> **GIVEN ENTRIES**
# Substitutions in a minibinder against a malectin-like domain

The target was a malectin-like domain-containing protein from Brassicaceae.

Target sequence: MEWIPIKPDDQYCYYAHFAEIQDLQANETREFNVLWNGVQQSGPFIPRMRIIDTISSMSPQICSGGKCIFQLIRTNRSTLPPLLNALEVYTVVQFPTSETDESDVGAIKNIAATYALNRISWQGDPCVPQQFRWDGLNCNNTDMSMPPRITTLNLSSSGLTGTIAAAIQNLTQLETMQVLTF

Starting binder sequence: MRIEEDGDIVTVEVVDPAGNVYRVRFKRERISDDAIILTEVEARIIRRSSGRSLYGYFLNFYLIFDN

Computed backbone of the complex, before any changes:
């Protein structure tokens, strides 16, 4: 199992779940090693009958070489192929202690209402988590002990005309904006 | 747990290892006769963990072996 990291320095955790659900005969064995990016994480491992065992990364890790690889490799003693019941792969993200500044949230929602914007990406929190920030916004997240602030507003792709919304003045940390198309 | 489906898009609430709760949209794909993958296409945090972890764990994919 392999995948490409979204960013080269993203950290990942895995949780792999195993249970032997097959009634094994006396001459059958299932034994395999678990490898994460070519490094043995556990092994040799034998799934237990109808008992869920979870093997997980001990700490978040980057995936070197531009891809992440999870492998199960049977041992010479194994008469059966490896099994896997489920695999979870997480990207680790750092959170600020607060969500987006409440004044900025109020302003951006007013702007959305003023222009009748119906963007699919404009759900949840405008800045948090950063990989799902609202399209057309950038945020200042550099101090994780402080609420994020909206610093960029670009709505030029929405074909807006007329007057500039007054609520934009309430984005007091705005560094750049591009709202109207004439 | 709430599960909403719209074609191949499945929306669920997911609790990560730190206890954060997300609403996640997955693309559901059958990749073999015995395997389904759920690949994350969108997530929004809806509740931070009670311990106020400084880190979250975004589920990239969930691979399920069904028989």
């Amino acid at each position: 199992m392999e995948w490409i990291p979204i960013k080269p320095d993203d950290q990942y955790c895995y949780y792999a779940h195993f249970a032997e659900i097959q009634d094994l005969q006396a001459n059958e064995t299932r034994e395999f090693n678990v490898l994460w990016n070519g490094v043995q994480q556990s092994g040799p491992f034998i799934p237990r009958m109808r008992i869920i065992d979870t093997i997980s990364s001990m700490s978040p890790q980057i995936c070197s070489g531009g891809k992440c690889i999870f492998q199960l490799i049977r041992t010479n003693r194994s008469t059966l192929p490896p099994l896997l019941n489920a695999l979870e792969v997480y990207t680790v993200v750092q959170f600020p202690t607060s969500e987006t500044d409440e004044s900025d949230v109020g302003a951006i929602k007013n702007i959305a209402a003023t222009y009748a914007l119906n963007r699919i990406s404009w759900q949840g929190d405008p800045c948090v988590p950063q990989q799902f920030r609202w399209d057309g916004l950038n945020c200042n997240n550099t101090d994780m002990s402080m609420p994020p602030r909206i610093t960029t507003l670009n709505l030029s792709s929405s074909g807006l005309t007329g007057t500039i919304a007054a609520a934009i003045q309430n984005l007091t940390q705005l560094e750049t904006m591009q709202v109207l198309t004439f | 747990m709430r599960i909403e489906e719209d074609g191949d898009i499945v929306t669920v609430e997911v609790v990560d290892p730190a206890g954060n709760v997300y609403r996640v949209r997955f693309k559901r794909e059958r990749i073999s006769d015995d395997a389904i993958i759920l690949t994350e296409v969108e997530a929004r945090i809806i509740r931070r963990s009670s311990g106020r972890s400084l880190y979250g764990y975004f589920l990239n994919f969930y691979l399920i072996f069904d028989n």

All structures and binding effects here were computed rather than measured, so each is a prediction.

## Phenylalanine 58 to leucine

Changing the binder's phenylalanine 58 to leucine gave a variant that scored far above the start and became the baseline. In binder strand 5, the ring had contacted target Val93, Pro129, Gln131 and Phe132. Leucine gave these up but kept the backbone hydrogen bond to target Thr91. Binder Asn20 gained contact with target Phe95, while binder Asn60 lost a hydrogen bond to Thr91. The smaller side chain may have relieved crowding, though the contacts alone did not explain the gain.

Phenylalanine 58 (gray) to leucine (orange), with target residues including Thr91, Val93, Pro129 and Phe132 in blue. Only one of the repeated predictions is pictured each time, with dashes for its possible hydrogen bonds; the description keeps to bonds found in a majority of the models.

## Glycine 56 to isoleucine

> **EXERCISE DIRECTIONS**
Transcribe the records above exactly, keeping every line.

> **WORKED SOLUTION**
# Substitutions in a minibinder against a malectin-like domain

The target was a malectin-like domain-containing protein from Brassicaceae.

Target sequence: MEWIPIKPDDQYCYYAHFAEIQDLQANETREFNVLWNGVQQSGPFIPRMRIIDTISSMSPQICSGGKCIFQLIRTNRSTLPPLLNALEVYTVVQFPTSETDESDVGAIKNIAATYALNRISWQGDPCVPQQFRWDGLNCNNTDMSMPPRITTLNLSSSGLTGTIAAAIQNLTQLETMQVLTF

Starting binder sequence: MRIEEDGDIVTVEVVDPAGNVYRVRFKRERISDDAIILTEVEARIIRRSSGRSLYGYFLNFYLIFDN

Computed backbone of the complex, before any changes:
């Protein structure tokens, strides 16, 4: 199992779940090693009958070489192929202690209402988590002990005309904006 | 747990290892006769963990072996 990291320095955790659900005969064995990016994480491992065992990364890790690889490799003693019941792969993200500044949230929602914007990406929190920030916004997240602030507003792709919304003045940390198309 | 489906898009609430709760949209794909993958296409945090972890764990994919 392999995948490409979204960013080269993203950290990942895995949780792999195993249970032997097959009634094994006396001459059958299932034994395999678990490898994460070519490094043995556990092994040799034998799934237990109808008992869920979870093997997980001990700490978040980057995936070197531009891809992440999870492998199960049977041992010479194994008469059966490896099994896997489920695999979870997480990207680790750092959170600020607060969500987006409440004044900025109020302003951006007013702007959305003023222009009748119906963007699919404009759900949840405008800045948090950063990989799902609202399209057309950038945020200042550099101090994780402080609420994020909206610093960029670009709505030029929405074909807006007329007057500039007054609520934009309430984005007091705005560094750049591009709202109207004439 | 709430599960909403719209074609191949499945929306669920997911609790990560730190206890954060997300609403996640997955693309559901059958990749073999015995395997389904759920690949994350969108997530929004809806509740931070009670311990106020400084880190979250975004589920990239969930691979399920069904028989």
């Amino acid at each position: 199992m392999e995948w490409i990291p979204i960013k080269p320095d993203d950290q990942y955790c895995y949780y792999a779940h195993f249970a032997e659900i097959q009634d094994l005969q006396a001459n059958e064995t299932r034994e395999f090693n678990v490898l994460w990016n070519g490094v043995q994480q556990s092994g040799p491992f034998i799934p237990r009958m109808r008992i869920i065992d979870t093997i997980s990364s001990m700490s978040p890790q980057i995936c070197s070489g531009g891809k992440c690889i999870f492998q199960l490799i049977r041992t010479n003693r194994s008469t059966l192929p490896p099994l896997l019941n489920a695999l979870e792969v997480y990207t680790v993200v750092q959170f600020p202690t607060s969500e987006t500044d409440e004044s900025d949230v109020g302003a951006i929602k007013n702007i959305a209402a003023t222009y009748a914007l119906n963007r699919i990406s404009w759900q949840g929190d405008p800045c948090v988590p950063q990989q799902f920030r609202w399209d057309g916004l950038n945020c200042n997240n550099t101090d994780m002990s402080m609420p994020p602030r909206i610093t960029t507003l670009n709505l030029s792709s929405s074909g807006l005309t007329g007057t500039i919304a007054a609520a934009i003045q309430n984005l007091t940390q705005l560094e750049t904006m591009q709202v109207l198309t004439f | 747990m709430r599960i909403e489906e719209d074609g191949d898009i499945v929306t669920v609430e997911v609790v990560d290892p730190a206890g954060n709760v997300y609403r996640v949209r997955f693309k559901r794909e059958r990749i073999s006769d015995d395997a389904i993958i759920l690949t994350e296409v969108e997530a929004r945090i809806i509740r931070r963990s009670s311990g106020r972890s400084l880190y979250g764990y975004f589920l990239n994919f969930y691979l399920i072996f069904d028989n």

All structures and binding effects here were computed rather than measured, so each is a prediction.

## Phenylalanine 58 to leucine

Changing the binder's phenylalanine 58 to leucine gave a variant that scored far above the start and became the baseline. In binder strand 5, the ring had contacted target Val93, Pro129, Gln131 and Phe132. Leucine gave these up but kept the backbone hydrogen bond to target Thr91. Binder Asn20 gained contact with target Phe95, while binder Asn60 lost a hydrogen bond to Thr91. The smaller side chain may have relieved crowding, though the contacts alone did not explain the gain.

Phenylalanine 58 (gray) to leucine (orange), with target residues including Thr91, Val93, Pro129 and Phe132 in blue. Only one of the repeated predictions is pictured each time, with dashes for its possible hydrogen bonds; the description keeps to bonds found in a majority of the models.

## Glycine 56 to isoleucine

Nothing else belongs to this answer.